Dans ce premier article, Tzeu seu exprime les idées qu’il a reçues (des disciples de Confucius) et qui feront la base de son livre. Il montre d’abord que la loi naturelle a son fondement dans le ciel et est immuable ; qu’elle est tout entière en chacun de nous, et qu’il n’est jamais permis de s’en écarter. Il enseigne ensuite la nécessité d’en conserver et d’en entretenir la connaissance, et de nous examiner nous même. Enfin il parle de cette influence méritoire et toute puissante de l’homme qui, doué de la plus haute sagesse, transforme tout l’univers. Il désire que le disciple de la sagesse cherche en lui-même et trouve par lui-même ces vérités, afin qu’il repousse les mauvaises impressions faites sur lui par les objets extérieurs, et rende parfaites ses vertus naturelles. Ce premier article est ce que Iang tzeu appelle la substance et le résumé de tout l’ouvrage. Dans les dix articles qui vont suivre, Tzeu seu cite les paroles du Maître, pour compléter la doctrine du premier article. (Tchou Hi).
2. Confucius dit : L’homme vertueux reste dans l’invariable milieu ; celui qui n’est pas vertueux s’en écarte. (Tchoung , qui n’est ni oblique ni incliné, et atteint la limite sans la dépasser, Ioung , ordinaire et constant). Pour ce qui concerne l’invariable milieu, l’homme vertueux ne s’en écarte jamais, parce qu’il est vertueux ; celui qui n’est pas vertueux n'évite et ne craint rien, parce qu’il est vicieux. »
3. Confucius dit : « Se tenir dans l’invariable milieu, oh ! c’est la plus haute perfection ! Peu d’hommes sont capables de la garder longtemps. »
4. Confucius dit : « La voie de la vertu n’est pas suivie ; je le sais. Les hommes intelligents et éclairés vont au delà, et les ignorants restent en deçà.

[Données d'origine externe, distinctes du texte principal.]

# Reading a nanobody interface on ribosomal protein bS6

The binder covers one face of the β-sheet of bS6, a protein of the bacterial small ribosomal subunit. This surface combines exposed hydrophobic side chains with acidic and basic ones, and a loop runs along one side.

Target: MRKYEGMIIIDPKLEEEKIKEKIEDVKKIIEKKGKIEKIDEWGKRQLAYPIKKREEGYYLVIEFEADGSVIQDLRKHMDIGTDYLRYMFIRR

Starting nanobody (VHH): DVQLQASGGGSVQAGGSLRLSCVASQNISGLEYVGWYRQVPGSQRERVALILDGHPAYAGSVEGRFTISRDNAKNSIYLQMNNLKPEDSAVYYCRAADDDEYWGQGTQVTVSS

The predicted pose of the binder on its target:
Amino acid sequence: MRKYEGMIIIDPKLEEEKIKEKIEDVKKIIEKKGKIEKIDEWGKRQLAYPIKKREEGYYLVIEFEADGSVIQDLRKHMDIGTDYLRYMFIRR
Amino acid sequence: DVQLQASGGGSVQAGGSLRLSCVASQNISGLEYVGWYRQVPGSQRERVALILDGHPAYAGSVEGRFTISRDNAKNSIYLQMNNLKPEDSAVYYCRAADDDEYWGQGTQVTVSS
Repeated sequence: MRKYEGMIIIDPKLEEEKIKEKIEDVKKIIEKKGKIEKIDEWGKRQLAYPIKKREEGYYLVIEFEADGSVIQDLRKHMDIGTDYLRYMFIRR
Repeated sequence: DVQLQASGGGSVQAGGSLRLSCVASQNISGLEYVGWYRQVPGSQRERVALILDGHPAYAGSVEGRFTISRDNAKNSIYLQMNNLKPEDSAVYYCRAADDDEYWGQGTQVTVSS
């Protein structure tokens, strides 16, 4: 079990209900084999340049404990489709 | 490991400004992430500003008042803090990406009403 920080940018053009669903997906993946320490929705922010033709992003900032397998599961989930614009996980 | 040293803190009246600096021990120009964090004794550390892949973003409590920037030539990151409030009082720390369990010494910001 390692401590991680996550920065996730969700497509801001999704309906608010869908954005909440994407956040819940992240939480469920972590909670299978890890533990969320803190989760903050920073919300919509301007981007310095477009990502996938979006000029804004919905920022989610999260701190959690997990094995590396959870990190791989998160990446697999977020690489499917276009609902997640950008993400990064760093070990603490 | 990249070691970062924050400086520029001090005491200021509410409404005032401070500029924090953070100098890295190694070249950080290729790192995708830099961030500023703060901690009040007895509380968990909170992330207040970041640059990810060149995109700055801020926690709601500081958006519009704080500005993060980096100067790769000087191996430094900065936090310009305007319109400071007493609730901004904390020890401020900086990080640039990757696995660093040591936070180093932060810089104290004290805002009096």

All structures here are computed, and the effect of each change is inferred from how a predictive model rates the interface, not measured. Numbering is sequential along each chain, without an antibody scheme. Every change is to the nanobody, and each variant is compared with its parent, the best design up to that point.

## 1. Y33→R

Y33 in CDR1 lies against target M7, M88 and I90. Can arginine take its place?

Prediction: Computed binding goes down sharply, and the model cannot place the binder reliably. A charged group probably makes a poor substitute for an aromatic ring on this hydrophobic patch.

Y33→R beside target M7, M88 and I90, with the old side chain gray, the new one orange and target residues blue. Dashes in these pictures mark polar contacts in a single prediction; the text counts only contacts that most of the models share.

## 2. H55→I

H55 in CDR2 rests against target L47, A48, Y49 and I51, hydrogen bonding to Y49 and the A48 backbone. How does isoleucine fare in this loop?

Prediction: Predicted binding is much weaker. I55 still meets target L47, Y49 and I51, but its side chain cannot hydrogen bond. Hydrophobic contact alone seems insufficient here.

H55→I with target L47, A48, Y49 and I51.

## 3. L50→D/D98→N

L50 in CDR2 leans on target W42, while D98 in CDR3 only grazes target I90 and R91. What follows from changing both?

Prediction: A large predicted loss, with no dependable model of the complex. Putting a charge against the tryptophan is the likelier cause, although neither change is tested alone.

La voie de la vertu n’est pas bien connue ; je le sais. Les sages veulent trop faire, et les hommes vicieux, pas assez. C’est ainsi que tout homme boit et mange, et peu savent juger des saveurs !. »
5. Confucius dit : « Hélas ! la voie de la vertu n’est pas suivie ! »
6. Confucius dit : « Que Chouenn était prudent ! Il aimait à interroger ; il aimait à peser toutes les propositions qu’il entendait, même les plus simples. Il taisait ce qu’elles avaient de faux, et publiait ce qu’elles avaient de bon. Dans les bons avis, il considérait les deux extrêmes et choisissait le milieu pour s’en servir à l’égard du peuple. Oh ! c’est par ce moyen qu’il est devenu le grand Chouenn ! »
7. Confucius dit : « Chacun se vante d’être habile en affaires. On court précipitamment ; et l’on tombe au milieu des filets, des pièges, et des fosses, à la manière des animaux sauvages ; personne ne sait échapper. De même, chacun dit : je connais parfaitement la voie de la vertu. On sait trouver l’invariable milieu ; mais on n’y peut persévérer l’espace d’un mois. »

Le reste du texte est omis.